Lo terrible de la oración no fue su principio, que aunque decepcionante siempre es una posibilidad presente. No, lo fulminante fue su final: “una mujer de esas”. Dijo “de esas” y no agregó ningún otro sustantivo. Dejó incompleta la frase como esperando que el desprecio que impregnó en la última palabra sirviese de punto final.
Desentendiéndome un poco de la barbaridad y, lo confieso, esperando sortear ese bache, fingí no entender: ¿Cómo de esas? pregunté. Y su respuesta me dejó perplejo. Una mujer que militaba en una organización civil de defensa de derechos humanos ratificaba su prejuicio agregando: “de esas mujeres fáciles, de poco valor”.
Fácil habría sido expresar: “Espera, que lo que pasa es que no quiero llegar a más intimidad” y habría sido suficiente para decir buenas noches. Sí, tal vez un poco a regañadientes, pero habría bastado. En cambio, ella prefirió mandar al diablo el calendario, negar los siglos de lucha en la reivindicación de la libertad individual y perpetuar un retrograda esquema que condena a las personas no por lo que son, sino por el uso privado que hacen de sus genitales.
Así como resulta ilógico juzgar las manos que prefieren atender un jardín antes que armar un circuito electrónico, también es irrisorio condenar los labios que se usan para besar en lugar de comer. Podemos considerar que el pintor debería hacer “mejor” su obra, pero definitivamente no podemos juzgarle por dibujar los trazos de forma distinta a cómo nosotros lo haríamos.
Por lo tanto, no se trata de si ella debía o no tener sexo conmigo (o con cualquier otra persona), eso es una cuestión de tiempos, procesos y motivos muy personales que no debemos juzgar. Así como podemos querer sexo un momento al siguiente podemos ya no quererlo y está bien. El problema es que cuando mi interlocutora depreció el valor de una mujer por las decisiones que toma sobre sí misma, reprodujo un discurso de dominación equivalente al que utiliza un violador sexual para justificar su agresión.
Hay que dejarlo muy claro: No existe la posibilidad de decidir por los genitales ajenos (o por cualquier otra parte del cuerpo). Corresponde únicamente a sus propietarios disponer de ellos en tiempo, forma e intensidad.
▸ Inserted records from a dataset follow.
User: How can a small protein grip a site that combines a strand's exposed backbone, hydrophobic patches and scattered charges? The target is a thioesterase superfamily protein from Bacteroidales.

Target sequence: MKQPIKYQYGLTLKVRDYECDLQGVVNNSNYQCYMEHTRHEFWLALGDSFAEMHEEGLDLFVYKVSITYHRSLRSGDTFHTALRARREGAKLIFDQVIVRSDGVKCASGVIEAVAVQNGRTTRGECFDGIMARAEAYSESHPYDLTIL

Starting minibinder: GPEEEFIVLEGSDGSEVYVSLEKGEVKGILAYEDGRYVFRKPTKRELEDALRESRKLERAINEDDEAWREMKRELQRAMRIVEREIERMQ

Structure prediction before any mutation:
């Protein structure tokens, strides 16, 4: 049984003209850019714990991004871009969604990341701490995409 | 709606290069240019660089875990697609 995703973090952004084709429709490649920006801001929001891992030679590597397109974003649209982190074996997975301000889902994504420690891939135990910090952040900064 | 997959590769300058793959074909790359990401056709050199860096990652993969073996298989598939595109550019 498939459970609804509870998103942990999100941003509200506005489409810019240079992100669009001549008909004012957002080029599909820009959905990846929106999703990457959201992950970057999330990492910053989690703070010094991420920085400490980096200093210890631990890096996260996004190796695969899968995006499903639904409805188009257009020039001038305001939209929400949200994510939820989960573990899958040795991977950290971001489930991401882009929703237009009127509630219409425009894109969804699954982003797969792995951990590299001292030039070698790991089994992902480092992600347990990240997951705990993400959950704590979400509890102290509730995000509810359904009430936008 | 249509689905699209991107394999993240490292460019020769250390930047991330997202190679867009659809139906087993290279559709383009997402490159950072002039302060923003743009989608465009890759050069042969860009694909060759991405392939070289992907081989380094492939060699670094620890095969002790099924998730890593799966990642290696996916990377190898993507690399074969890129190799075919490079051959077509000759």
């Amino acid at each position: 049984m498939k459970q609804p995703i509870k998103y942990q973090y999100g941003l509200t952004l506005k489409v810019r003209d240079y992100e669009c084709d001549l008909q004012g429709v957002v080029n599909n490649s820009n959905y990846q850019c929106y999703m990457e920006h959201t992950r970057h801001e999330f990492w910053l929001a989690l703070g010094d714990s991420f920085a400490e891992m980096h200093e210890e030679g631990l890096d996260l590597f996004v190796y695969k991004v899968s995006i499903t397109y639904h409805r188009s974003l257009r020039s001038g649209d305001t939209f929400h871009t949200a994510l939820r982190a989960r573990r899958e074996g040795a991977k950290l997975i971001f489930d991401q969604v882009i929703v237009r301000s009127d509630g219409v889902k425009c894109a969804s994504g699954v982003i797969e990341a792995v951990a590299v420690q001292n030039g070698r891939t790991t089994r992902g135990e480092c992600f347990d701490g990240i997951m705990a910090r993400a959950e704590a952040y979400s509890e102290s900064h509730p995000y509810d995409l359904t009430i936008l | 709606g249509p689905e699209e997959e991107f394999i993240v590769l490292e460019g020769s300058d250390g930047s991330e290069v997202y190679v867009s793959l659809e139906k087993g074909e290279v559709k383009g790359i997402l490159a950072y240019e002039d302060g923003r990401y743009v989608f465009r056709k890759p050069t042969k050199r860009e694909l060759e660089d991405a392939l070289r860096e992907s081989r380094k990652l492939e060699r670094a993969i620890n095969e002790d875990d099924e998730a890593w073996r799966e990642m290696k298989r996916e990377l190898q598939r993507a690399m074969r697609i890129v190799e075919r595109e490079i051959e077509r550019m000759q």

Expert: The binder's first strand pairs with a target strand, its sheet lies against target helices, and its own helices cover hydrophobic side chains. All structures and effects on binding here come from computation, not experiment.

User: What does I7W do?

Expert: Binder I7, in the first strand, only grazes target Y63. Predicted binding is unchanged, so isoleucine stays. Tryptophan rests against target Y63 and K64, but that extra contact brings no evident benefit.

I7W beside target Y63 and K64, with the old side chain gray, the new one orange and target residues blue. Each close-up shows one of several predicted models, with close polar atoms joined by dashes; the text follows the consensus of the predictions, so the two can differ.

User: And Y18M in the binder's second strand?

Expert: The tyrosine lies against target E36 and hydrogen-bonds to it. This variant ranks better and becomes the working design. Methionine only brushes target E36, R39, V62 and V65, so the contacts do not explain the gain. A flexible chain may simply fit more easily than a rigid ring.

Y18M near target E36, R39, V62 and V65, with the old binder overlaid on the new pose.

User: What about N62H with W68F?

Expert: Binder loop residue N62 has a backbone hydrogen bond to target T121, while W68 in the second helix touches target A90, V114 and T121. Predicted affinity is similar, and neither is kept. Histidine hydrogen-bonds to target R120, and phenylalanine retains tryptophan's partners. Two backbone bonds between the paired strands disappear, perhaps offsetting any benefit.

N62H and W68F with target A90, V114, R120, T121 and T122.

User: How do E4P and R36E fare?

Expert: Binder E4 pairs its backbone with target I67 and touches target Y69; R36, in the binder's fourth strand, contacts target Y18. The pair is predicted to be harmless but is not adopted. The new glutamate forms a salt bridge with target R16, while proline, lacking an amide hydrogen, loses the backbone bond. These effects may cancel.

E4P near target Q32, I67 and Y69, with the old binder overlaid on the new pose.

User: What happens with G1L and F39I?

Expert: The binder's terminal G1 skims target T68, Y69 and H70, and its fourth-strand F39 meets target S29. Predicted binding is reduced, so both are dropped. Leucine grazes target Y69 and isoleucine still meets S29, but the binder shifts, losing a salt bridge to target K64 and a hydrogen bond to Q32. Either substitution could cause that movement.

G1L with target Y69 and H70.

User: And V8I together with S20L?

La riqueza de nuestra civilización descansa en la libertad como valor supremo. La posibilidad de elegir nuestro destino es la piedra angular de occidente y se constituye por esta premisa: Los individuos tienen la capacidad y la autonomía suficiente para determinar su pensamiento y accionar sin mayor limitante que la de no dañar a otros.
Entonces, en asunto tan privado, tan personalísimo como lo es el ejercicio de nuestra sexualidad, no hay argumento lógico que sustente la intervención de la colectividad social en los asuntos de alcoba.
Siempre que exista libre consentimiento y plena conciencia del acto, cualquier decisión respecto de nuestra corporalidad, así sea para tener sexo o para determinar nuestra dieta, está fuera de discusión moral porque, inevitablemente, nosotros seremos los únicos que lidiaremos con las consecuencias del trato que demos a nuestro cuerpo.
Seamos pues responsables y cuidadosos con nuestras decisiones, pero particularmente prestemos atención con los juicios morales que hacemos respecto a otros, porque en ellos nos jugamos la libertad, es decir, la civilización.